What you need to do
Without leaving out a single line, restate the entries below exactly.

──────── Input data ────────

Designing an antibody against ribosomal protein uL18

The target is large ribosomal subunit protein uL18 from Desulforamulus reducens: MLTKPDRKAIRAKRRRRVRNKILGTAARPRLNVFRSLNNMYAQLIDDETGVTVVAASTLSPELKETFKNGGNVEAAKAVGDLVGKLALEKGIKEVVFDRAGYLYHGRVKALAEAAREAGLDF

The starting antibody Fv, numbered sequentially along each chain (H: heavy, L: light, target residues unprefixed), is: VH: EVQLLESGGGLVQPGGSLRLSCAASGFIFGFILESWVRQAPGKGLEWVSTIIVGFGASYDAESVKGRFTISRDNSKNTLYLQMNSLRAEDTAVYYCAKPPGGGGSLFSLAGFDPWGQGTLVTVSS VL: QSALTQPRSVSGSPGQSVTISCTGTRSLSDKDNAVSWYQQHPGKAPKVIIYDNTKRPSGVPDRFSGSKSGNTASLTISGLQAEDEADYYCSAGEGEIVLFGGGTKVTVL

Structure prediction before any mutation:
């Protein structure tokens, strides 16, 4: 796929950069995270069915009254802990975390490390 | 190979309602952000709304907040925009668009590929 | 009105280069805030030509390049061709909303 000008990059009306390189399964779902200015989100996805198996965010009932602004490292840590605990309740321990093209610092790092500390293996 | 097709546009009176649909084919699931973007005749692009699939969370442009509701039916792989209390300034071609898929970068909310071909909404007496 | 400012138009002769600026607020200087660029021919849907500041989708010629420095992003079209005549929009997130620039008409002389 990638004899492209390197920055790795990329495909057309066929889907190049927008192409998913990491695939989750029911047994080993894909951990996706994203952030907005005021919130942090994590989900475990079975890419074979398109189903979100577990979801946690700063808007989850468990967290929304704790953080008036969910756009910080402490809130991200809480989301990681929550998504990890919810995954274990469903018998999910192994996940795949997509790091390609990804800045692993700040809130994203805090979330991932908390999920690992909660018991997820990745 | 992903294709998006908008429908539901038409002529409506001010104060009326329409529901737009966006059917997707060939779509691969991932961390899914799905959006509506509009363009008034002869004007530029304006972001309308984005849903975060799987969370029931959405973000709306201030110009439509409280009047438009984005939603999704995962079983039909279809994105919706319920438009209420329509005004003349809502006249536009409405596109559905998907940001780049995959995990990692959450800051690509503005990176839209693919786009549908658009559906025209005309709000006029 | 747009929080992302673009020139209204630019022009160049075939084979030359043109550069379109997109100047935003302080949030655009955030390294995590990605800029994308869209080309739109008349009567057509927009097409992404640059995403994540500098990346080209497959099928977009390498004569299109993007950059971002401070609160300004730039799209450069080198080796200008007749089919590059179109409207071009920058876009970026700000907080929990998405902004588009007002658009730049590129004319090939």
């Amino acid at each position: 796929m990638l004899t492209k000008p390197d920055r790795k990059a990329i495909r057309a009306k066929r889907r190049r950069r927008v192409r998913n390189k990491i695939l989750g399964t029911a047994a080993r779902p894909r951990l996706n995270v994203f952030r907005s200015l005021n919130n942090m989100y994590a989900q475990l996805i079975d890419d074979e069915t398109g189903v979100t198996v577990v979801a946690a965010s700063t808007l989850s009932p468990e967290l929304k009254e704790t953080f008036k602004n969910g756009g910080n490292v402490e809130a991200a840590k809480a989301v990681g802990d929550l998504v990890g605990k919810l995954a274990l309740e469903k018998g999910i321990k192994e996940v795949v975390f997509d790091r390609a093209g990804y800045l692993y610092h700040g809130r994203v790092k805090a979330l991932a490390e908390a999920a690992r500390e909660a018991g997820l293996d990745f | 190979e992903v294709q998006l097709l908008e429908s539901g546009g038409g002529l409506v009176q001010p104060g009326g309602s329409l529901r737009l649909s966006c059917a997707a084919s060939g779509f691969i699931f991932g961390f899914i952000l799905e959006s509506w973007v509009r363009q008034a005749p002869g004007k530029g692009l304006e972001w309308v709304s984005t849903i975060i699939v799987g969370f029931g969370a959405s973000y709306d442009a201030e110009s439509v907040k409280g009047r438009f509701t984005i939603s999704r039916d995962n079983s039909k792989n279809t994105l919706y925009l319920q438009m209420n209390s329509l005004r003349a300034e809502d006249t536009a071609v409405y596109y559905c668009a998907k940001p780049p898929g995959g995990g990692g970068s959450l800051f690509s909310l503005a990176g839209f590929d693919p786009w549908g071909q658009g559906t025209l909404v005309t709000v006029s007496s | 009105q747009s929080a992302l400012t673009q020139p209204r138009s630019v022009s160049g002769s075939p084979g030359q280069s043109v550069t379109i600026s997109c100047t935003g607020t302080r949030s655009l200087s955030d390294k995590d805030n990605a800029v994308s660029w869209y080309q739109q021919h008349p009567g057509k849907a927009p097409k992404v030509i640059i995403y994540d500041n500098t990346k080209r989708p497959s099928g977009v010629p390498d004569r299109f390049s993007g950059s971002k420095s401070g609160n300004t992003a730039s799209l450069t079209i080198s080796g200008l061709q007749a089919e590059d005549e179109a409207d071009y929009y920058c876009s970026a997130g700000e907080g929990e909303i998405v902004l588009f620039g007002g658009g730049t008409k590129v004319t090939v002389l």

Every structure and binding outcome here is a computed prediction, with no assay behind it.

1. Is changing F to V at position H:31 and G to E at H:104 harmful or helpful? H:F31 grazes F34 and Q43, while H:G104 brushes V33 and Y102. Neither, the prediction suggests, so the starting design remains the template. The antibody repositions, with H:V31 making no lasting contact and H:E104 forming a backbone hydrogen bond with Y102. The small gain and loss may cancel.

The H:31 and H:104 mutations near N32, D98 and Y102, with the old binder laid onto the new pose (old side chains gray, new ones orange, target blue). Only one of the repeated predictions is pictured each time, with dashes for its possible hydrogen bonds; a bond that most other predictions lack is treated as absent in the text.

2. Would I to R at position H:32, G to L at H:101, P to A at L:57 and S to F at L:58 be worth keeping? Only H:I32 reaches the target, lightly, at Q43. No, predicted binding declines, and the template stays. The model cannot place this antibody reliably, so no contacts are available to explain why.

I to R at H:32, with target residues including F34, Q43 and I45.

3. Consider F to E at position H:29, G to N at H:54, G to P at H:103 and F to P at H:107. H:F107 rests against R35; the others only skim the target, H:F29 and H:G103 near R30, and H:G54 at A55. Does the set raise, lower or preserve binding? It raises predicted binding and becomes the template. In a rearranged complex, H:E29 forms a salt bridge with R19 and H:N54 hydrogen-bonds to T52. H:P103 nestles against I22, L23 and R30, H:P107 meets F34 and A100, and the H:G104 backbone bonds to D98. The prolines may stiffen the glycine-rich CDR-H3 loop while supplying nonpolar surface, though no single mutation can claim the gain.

────────

Answer to this exercise
Designing an antibody against ribosomal protein uL18

The target is large ribosomal subunit protein uL18 from Desulforamulus reducens: MLTKPDRKAIRAKRRRRVRNKILGTAARPRLNVFRSLNNMYAQLIDDETGVTVVAASTLSPELKETFKNGGNVEAAKAVGDLVGKLALEKGIKEVVFDRAGYLYHGRVKALAEAAREAGLDF

The starting antibody Fv, numbered sequentially along each chain (H: heavy, L: light, target residues unprefixed), is: VH: EVQLLESGGGLVQPGGSLRLSCAASGFIFGFILESWVRQAPGKGLEWVSTIIVGFGASYDAESVKGRFTISRDNSKNTLYLQMNSLRAEDTAVYYCAKPPGGGGSLFSLAGFDPWGQGTLVTVSS VL: QSALTQPRSVSGSPGQSVTISCTGTRSLSDKDNAVSWYQQHPGKAPKVIIYDNTKRPSGVPDRFSGSKSGNTASLTISGLQAEDEADYYCSAGEGEIVLFGGGTKVTVL

Structure prediction before any mutation:
């Protein structure tokens, strides 16, 4: 796929950069995270069915009254802990975390490390 | 190979309602952000709304907040925009668009590929 | 009105280069805030030509390049061709909303 000008990059009306390189399964779902200015989100996805198996965010009932602004490292840590605990309740321990093209610092790092500390293996 | 097709546009009176649909084919699931973007005749692009699939969370442009509701039916792989209390300034071609898929970068909310071909909404007496 | 400012138009002769600026607020200087660029021919849907500041989708010629420095992003079209005549929009997130620039008409002389 990638004899492209390197920055790795990329495909057309066929889907190049927008192409998913990491695939989750029911047994080993894909951990996706994203952030907005005021919130942090994590989900475990079975890419074979398109189903979100577990979801946690700063808007989850468990967290929304704790953080008036969910756009910080402490809130991200809480989301990681929550998504990890919810995954274990469903018998999910192994996940795949997509790091390609990804800045692993700040809130994203805090979330991932908390999920690992909660018991997820990745 | 992903294709998006908008429908539901038409002529409506001010104060009326329409529901737009966006059917997707060939779509691969991932961390899914799905959006509506509009363009008034002869004007530029304006972001309308984005849903975060799987969370029931959405973000709306201030110009439509409280009047438009984005939603999704995962079983039909279809994105919706319920438009209420329509005004003349809502006249536009409405596109559905998907940001780049995959995990990692959450800051690509503005990176839209693919786009549908658009559906025209005309709000006029 | 747009929080992302673009020139209204630019022009160049075939084979030359043109550069379109997109100047935003302080949030655009955030390294995590990605800029994308869209080309739109008349009567057509927009097409992404640059995403994540500098990346080209497959099928977009390498004569299109993007950059971002401070609160300004730039799209450069080198080796200008007749089919590059179109409207071009920058876009970026700000907080929990998405902004588009007002658009730049590129004319090939």
């Amino acid at each position: 796929m990638l004899t492209k000008p390197d920055r790795k990059a990329i495909r057309a009306k066929r889907r190049r950069r927008v192409r998913n390189k990491i695939l989750g399964t029911a047994a080993r779902p894909r951990l996706n995270v994203f952030r907005s200015l005021n919130n942090m989100y994590a989900q475990l996805i079975d890419d074979e069915t398109g189903v979100t198996v577990v979801a946690a965010s700063t808007l989850s009932p468990e967290l929304k009254e704790t953080f008036k602004n969910g756009g910080n490292v402490e809130a991200a840590k809480a989301v990681g802990d929550l998504v990890g605990k919810l995954a274990l309740e469903k018998g999910i321990k192994e996940v795949v975390f997509d790091r390609a093209g990804y800045l692993y610092h700040g809130r994203v790092k805090a979330l991932a490390e908390a999920a690992r500390e909660a018991g997820l293996d990745f | 190979e992903v294709q998006l097709l908008e429908s539901g546009g038409g002529l409506v009176q001010p104060g009326g309602s329409l529901r737009l649909s966006c059917a997707a084919s060939g779509f691969i699931f991932g961390f899914i952000l799905e959006s509506w973007v509009r363009q008034a005749p002869g004007k530029g692009l304006e972001w309308v709304s984005t849903i975060i699939v799987g969370f029931g969370a959405s973000y709306d442009a201030e110009s439509v907040k409280g009047r438009f509701t984005i939603s999704r039916d995962n079983s039909k792989n279809t994105l919706y925009l319920q438009m209420n209390s329509l005004r003349a300034e809502d006249t536009a071609v409405y596109y559905c668009a998907k940001p780049p898929g995959g995990g990692g970068s959450l800051f690509s909310l503005a990176g839209f590929d693919p786009w549908g071909q658009g559906t025209l909404v005309t709000v006029s007496s | 009105q747009s929080a992302l400012t673009q020139p209204r138009s630019v022009s160049g002769s075939p084979g030359q280069s043109v550069t379109i600026s997109c100047t935003g607020t302080r949030s655009l200087s955030d390294k995590d805030n990605a800029v994308s660029w869209y080309q739109q021919h008349p009567g057509k849907a927009p097409k992404v030509i640059i995403y994540d500041n500098t990346k080209r989708p497959s099928g977009v010629p390498d004569r299109f390049s993007g950059s971002k420095s401070g609160n300004t992003a730039s799209l450069t079209i080198s080796g200008l061709q007749a089919e590059d005549e179109a409207d071009y929009y920058c876009s970026a997130g700000e907080g929990e909303i998405v902004l588009f620039g007002g658009g730049t008409k590129v004319t090939v002389l």

Every structure and binding outcome here is a computed prediction, with no assay behind it.

1. Is changing F to V at position H:31 and G to E at H:104 harmful or helpful? H:F31 grazes F34 and Q43, while H:G104 brushes V33 and Y102. Neither, the prediction suggests, so the starting design remains the template. The antibody repositions, with H:V31 making no lasting contact and H:E104 forming a backbone hydrogen bond with Y102. The small gain and loss may cancel.

The H:31 and H:104 mutations near N32, D98 and Y102, with the old binder laid onto the new pose (old side chains gray, new ones orange, target blue). Only one of the repeated predictions is pictured each time, with dashes for its possible hydrogen bonds; a bond that most other predictions lack is treated as absent in the text.

2. Would I to R at position H:32, G to L at H:101, P to A at L:57 and S to F at L:58 be worth keeping? Only H:I32 reaches the target, lightly, at Q43. No, predicted binding declines, and the template stays. The model cannot place this antibody reliably, so no contacts are available to explain why.

I to R at H:32, with target residues including F34, Q43 and I45.

3. Consider F to E at position H:29, G to N at H:54, G to P at H:103 and F to P at H:107. H:F107 rests against R35; the others only skim the target, H:F29 and H:G103 near R30, and H:G54 at A55. Does the set raise, lower or preserve binding? It raises predicted binding and becomes the template. In a rearranged complex, H:E29 forms a salt bridge with R19 and H:N54 hydrogen-bonds to T52. H:P103 nestles against I22, L23 and R30, H:P107 meets F34 and A100, and the H:G104 backbone bonds to D98. The prolines may stiffen the glycine-rich CDR-H3 loop while supplying nonpolar surface, though no single mutation can claim the gain.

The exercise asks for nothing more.